Mechanism
Progesterone is produced by the corpus luteum after ovulation and is essential for the second half (luteal phase) of the cycle. In training women, three primary mechanisms suppress progesterone: (1) Cortisol — produced from the same precursor (pregnenolone) as progesterone via the "cortisol steal" pathway; (2) Insufficient LH surge at ovulation — poor follicular development means weak corpus luteum and low progesterone production; (3) Short luteal phase — cycle is technically present but luteal phase is under 10 days, insufficient for progesterone to exert its effects. Progesterone metabolizes into allopregnanolone, which is a potent GABA-A receptor agonist — essentially a natural anxiolytic. Low progesterone = low allopregnanolone = anxiety, poor sleep, heightened stress response in the second half of the cycle.
Signs & Symptoms
- PMS symptoms appearing 7–14 days before period: mood changes, irritability, anxiety
- Poor sleep quality in the second half of the cycle — difficulty falling asleep, night waking
- Short menstrual cycles — total cycle under 24 days or luteal phase under 10 days
- Spotting 2–5 days before period begins
- Increased anxiety or depressive symptoms that reliably occur premenstrually
- Difficulty maintaining pregnancy (luteal phase defect in a fertility context)

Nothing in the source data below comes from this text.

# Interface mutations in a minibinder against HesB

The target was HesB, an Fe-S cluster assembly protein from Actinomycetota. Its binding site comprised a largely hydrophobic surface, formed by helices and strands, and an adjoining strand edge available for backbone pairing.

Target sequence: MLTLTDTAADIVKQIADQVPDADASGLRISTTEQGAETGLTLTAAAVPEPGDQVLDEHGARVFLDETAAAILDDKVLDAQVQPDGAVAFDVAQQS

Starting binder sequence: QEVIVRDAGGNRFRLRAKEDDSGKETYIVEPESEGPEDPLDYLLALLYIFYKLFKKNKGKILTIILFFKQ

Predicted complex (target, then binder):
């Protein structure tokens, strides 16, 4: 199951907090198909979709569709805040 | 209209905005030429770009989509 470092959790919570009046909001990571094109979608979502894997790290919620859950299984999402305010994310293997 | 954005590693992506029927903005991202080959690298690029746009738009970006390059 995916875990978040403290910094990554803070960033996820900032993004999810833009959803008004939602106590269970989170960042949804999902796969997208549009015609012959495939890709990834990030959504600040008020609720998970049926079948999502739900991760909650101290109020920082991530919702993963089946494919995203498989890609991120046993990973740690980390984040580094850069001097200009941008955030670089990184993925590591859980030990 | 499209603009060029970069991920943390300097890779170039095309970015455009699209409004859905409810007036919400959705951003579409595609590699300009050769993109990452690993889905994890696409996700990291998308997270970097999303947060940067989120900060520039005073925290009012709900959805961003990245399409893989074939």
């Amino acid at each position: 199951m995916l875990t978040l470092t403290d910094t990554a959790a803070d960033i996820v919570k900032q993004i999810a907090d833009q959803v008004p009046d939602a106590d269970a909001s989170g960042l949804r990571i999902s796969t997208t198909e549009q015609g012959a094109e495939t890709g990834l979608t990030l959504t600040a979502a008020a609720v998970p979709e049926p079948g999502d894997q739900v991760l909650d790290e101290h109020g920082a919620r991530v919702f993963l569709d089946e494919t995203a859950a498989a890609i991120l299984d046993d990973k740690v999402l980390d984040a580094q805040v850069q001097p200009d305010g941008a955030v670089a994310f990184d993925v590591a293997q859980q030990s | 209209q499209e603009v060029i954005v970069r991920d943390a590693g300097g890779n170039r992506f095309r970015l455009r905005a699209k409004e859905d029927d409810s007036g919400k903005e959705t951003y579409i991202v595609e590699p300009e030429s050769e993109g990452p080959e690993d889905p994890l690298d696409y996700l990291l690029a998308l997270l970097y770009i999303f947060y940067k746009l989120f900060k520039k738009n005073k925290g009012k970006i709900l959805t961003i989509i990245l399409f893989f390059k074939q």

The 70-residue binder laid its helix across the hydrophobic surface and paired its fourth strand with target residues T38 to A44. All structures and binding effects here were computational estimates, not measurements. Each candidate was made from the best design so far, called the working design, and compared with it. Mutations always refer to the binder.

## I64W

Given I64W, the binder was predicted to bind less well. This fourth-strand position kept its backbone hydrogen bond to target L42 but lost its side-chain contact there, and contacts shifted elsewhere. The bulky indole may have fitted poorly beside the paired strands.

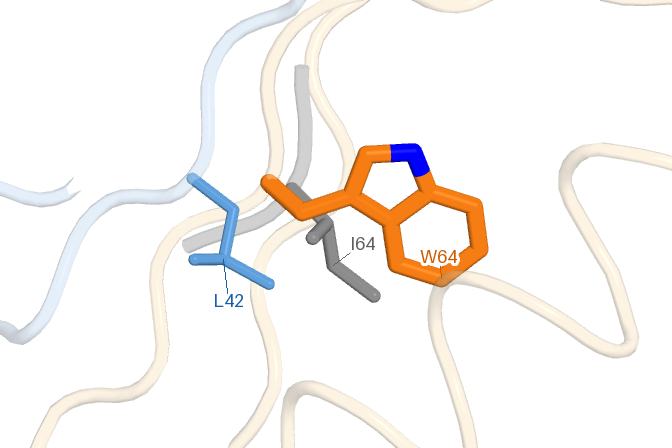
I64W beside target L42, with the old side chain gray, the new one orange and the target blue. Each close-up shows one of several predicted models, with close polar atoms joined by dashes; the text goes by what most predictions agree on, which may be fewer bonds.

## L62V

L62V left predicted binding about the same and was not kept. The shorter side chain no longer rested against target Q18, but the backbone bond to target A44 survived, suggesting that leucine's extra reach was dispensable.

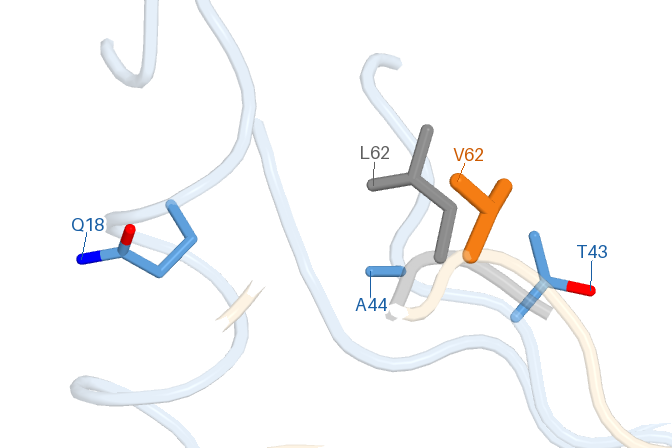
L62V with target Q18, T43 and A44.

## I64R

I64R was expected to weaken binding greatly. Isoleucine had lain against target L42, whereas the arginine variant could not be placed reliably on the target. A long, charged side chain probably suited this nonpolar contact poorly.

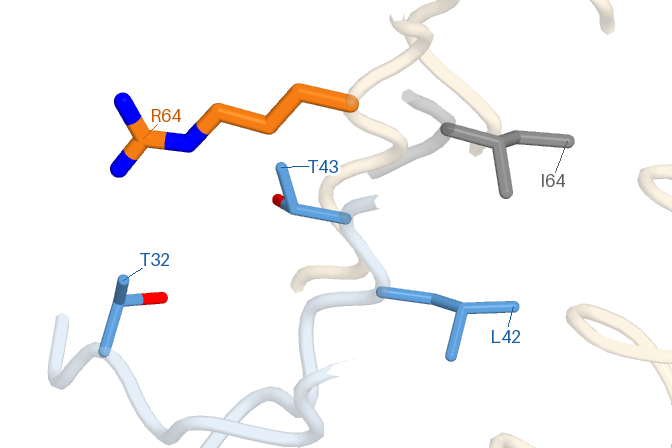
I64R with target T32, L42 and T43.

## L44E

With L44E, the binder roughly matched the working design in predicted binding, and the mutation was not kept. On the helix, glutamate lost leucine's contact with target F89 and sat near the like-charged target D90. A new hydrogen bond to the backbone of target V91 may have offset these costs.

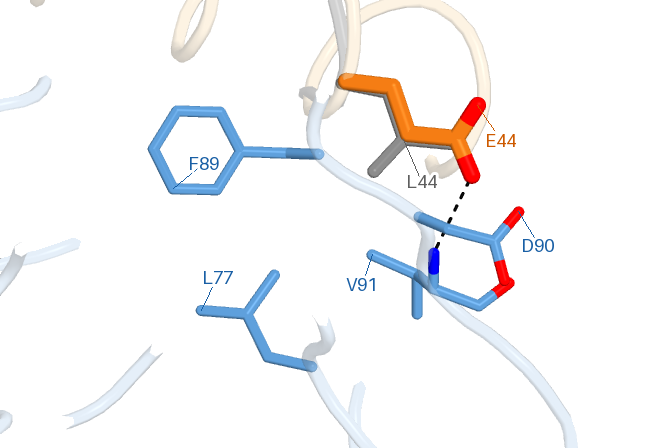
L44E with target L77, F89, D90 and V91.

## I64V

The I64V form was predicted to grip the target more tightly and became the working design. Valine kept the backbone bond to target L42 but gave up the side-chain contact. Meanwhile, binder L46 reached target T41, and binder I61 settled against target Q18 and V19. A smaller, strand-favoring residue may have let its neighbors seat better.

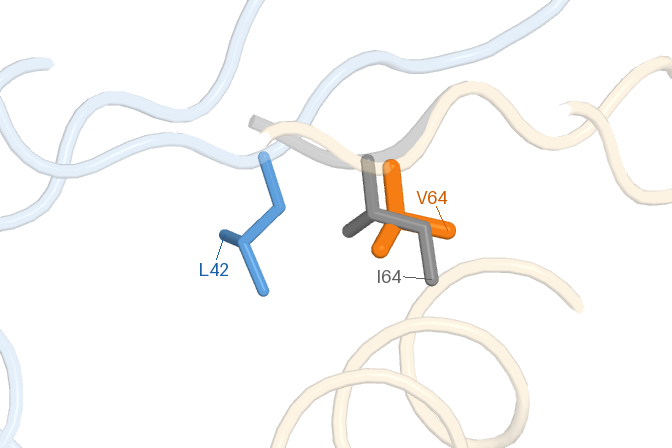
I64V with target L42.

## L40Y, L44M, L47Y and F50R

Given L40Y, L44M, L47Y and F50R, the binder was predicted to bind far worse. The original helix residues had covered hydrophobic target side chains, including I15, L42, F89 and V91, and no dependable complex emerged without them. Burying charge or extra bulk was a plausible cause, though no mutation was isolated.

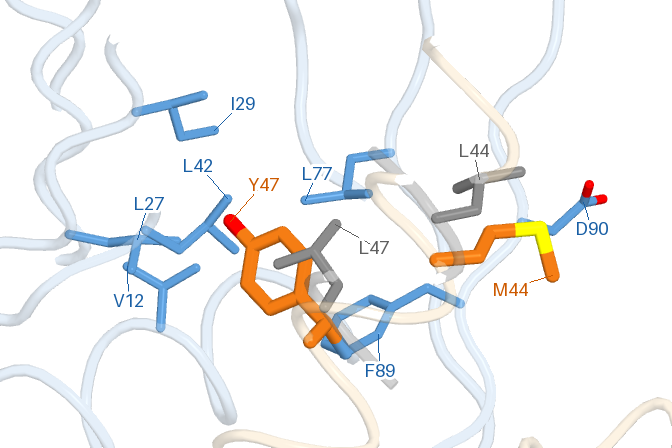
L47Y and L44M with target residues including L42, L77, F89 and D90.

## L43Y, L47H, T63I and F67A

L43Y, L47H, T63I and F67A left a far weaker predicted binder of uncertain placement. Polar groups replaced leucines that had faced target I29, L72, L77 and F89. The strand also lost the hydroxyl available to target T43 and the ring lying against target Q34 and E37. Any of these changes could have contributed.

- Higher perceived training effort in second half of cycle
- Temperature rise after ovulation is blunted or absent (trackable with basal body temperature)
Stages
Prevention
- Manage cortisol — the single most impactful intervention for progesterone preservation
- Do not overtrain — excessive volume suppresses LH pulsatility, impairing ovulation quality
- Adequate dietary fat — progesterone is a steroid hormone, requires cholesterol as precursor
- Vitamin B6 50–100mg/day — cofactor in progesterone synthesis pathway
- Zinc 15–25mg — supports LH function and corpus luteum development
Management Protocol
- Test Day 21 progesterone (or 7 days post-ovulation if cycle is irregular) — target above 10 ng/mL for athletes
- Magnesium glycinate 400mg/day — reduces PMS severity, supports GABA receptor function
- Vitamin B6 100mg/day — shown in trials to reduce PMS severity including mood symptoms
- Vitex (Chasteberry) 200–400mg/day — may increase progesterone via LH stimulation, 3-month trial minimum
- Ashwagandha 600mg KSM-66 — reduces cortisol, preserves pregnenolone for progesterone synthesis
- If Day 21 progesterone is below 3 ng/mL — gynecologist evaluation for natural progesterone support
Risk by Compound
| Compound | Risk Level | Notes |
|---|---|---|
| Synthetic progestins (OCP) | Caution | Suppress natural progesterone production. May worsen SHBG-mediated libido loss and mood in sensitive women. |
| Anavar / SARMs | Worsen | Suppress HPO axis, reducing LH and therefore corpus luteum function. Worsens progesterone deficiency. |
| Magnesium Glycinate | Beneficial | 400mg before bed. Best tolerated form. Improves sleep quality and PMS severity. |
| Vitex | Beneficial | 200–400mg/day. Modest evidence. Safe 3-month trial before abandoning. |
Track your cycle. Measure your basal body temperature. If your temperature rise after ovulation is small or short-lived, your corpus luteum is weak and your progesterone is low. This explains why your sleep is bad, your anxiety spikes, and your training feels impossible every month around the same time. Magnesium and B6 are the first move. Cortisol management is the second. Fix those two things before anything else.